オービック古庄HC「よう頑張った」秋は全勝が目標

優勝したオービックの選手たちは野田会長を胴上げする(撮影・山崎安昭)

<アメリカンフットボール:第39回パールボウル:オービック29-27IBM>◇決勝◇19日◇東京ドーム

 オービックが29-27で、前回初優勝したIBMを破り、3年ぶり6度目の東日本社会人王座に就いた。

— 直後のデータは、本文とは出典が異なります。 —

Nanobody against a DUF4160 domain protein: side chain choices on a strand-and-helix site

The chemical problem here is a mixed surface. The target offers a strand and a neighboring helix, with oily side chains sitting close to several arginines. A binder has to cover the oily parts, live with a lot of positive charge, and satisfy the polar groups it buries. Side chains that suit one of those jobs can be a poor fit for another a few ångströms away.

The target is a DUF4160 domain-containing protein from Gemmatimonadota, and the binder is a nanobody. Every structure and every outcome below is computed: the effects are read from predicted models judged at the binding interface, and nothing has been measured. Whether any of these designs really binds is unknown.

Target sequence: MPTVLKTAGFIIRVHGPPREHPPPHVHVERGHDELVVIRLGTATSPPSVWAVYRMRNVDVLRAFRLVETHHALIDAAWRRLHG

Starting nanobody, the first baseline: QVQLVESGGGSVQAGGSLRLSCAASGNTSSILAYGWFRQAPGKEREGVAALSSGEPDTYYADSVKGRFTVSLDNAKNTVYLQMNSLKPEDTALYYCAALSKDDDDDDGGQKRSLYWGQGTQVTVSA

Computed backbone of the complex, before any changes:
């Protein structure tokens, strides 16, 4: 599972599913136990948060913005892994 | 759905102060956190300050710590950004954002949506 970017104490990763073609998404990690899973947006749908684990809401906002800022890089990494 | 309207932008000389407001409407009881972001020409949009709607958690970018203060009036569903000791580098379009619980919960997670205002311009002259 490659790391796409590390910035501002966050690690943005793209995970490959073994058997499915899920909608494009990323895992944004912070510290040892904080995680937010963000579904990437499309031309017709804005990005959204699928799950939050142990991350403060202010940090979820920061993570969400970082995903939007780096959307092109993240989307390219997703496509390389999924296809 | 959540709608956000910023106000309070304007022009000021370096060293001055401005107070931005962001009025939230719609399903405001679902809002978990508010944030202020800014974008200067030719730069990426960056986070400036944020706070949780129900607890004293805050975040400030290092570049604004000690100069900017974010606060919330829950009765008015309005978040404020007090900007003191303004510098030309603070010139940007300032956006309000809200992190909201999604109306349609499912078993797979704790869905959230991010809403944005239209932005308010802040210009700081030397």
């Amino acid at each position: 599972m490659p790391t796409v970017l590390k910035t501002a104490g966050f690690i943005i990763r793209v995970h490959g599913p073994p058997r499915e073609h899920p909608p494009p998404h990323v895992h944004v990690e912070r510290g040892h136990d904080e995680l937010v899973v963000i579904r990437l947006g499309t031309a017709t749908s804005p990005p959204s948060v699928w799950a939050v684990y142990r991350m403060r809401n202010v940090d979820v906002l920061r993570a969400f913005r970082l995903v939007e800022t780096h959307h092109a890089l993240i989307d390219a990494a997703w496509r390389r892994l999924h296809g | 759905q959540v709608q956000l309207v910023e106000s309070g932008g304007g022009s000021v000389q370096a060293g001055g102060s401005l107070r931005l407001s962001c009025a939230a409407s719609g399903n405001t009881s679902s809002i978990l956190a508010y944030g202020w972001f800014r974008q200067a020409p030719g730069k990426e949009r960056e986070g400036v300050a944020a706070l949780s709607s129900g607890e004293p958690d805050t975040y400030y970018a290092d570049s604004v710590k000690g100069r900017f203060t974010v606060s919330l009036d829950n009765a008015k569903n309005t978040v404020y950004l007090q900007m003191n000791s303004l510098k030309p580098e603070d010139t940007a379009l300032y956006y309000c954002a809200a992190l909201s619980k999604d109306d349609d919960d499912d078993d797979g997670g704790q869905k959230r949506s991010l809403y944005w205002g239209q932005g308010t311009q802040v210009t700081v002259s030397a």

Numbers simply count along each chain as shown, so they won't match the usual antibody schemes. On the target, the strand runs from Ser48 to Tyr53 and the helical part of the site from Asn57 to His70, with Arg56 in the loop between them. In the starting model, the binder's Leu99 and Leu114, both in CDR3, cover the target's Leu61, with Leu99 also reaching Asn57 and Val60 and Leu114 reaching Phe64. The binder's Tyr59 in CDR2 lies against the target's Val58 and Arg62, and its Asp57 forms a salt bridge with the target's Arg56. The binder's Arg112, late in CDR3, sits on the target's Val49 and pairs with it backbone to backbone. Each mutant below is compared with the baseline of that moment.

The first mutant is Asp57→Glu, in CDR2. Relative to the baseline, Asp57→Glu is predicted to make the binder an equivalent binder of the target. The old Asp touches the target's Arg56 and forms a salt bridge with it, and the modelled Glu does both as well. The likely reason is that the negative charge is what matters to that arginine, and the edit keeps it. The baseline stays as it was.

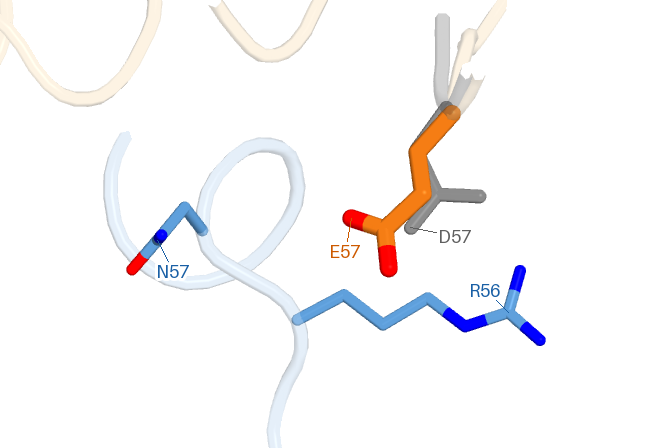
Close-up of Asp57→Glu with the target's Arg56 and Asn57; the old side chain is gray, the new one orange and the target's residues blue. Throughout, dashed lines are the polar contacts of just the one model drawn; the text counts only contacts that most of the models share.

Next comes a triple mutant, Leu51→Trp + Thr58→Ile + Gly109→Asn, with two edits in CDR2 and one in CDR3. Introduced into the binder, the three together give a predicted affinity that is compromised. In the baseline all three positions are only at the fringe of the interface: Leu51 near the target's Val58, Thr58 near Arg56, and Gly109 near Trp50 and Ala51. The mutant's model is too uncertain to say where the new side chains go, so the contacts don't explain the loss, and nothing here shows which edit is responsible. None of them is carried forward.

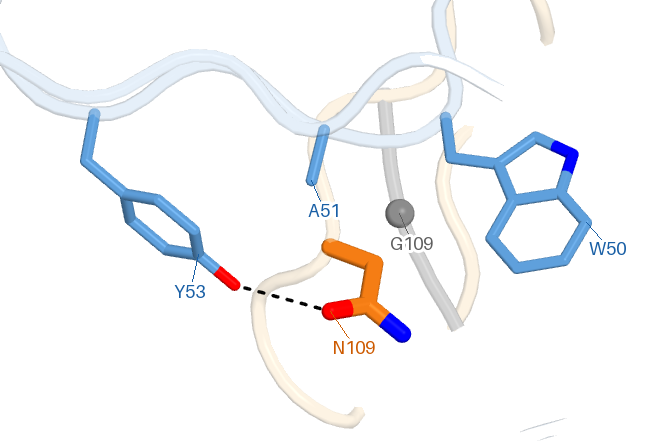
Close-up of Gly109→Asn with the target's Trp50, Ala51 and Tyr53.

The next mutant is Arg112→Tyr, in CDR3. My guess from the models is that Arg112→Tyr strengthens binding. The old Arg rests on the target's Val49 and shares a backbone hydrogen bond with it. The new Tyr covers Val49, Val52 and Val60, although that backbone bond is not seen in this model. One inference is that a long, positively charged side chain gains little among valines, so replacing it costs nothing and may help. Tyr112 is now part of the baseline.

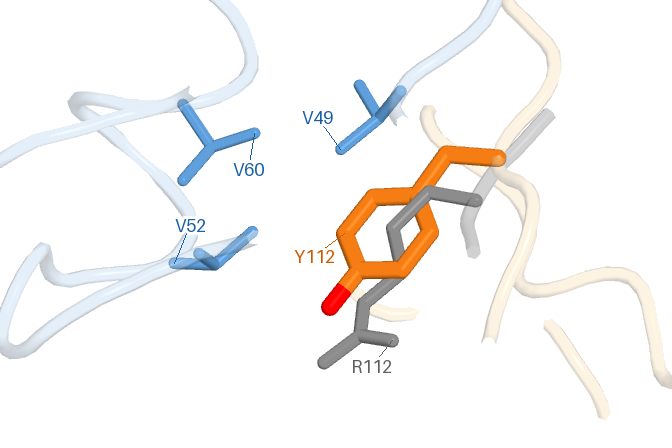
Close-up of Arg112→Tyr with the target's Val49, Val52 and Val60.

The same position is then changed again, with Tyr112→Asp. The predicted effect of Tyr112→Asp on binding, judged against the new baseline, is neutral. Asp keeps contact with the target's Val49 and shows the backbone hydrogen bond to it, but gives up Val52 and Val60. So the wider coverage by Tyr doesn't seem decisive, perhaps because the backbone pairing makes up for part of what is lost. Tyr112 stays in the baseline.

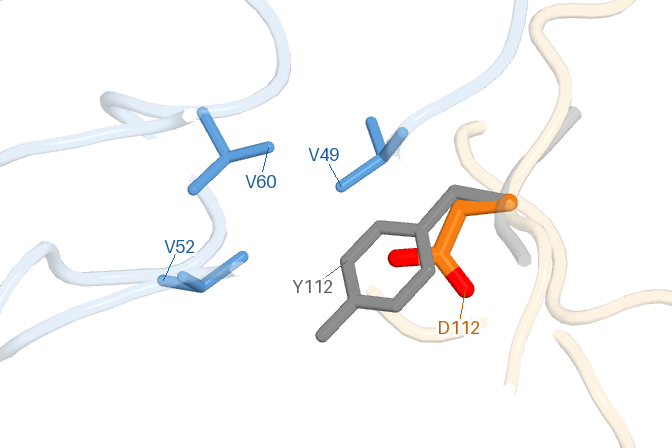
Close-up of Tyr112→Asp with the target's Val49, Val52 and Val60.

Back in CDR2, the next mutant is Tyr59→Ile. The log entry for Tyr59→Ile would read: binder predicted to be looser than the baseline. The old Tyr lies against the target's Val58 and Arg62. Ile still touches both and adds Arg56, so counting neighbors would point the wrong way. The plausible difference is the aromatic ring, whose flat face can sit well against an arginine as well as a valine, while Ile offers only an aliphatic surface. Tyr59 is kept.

 MVPは、98ヤードのキックオフリターンTD、31ヤードのTDパスをキャッチしたオービックの水野太郎(24)が獲得した。

IBM(1塁側)

  6・7・7・7=27

 16・7・0・6=29

オービック(3塁側)

【第1クオーター】

 オービックのレシーブで試合開始。WR西村が自陣41ヤードまで大きくリターンし、最初の攻撃となった。すると、QBイカイカから西村へ32ヤードのパスが決まり、また、前進した。そして、RB望月のラン、イカイカから望月へのパスで、敵陣20ヤードまで迫ると、3分24秒にK星野の37ヤードFGが決まり、オービックが3点を先制した。

 代わってIBMの攻撃は自陣28ヤードから。QB政本からWR栗原へのパスで6ヤード前進した。続くパスは不成功も、RB高木へのパスでファーストダウンを獲得した。しかし、ここでオービックDB田中にパスをインターセプトされてしまう。

 田中は敵陣深く走り込み、エンドゾーンまで15ヤードに迫った。すると、オービックは3分48秒、QBイカイカからWR西村へいきなりのTDパスが決まり、6点を追加した。しかし、TFPではパスを狙うもIBMのLB高橋にカットされ、2点追加とはいかなかった。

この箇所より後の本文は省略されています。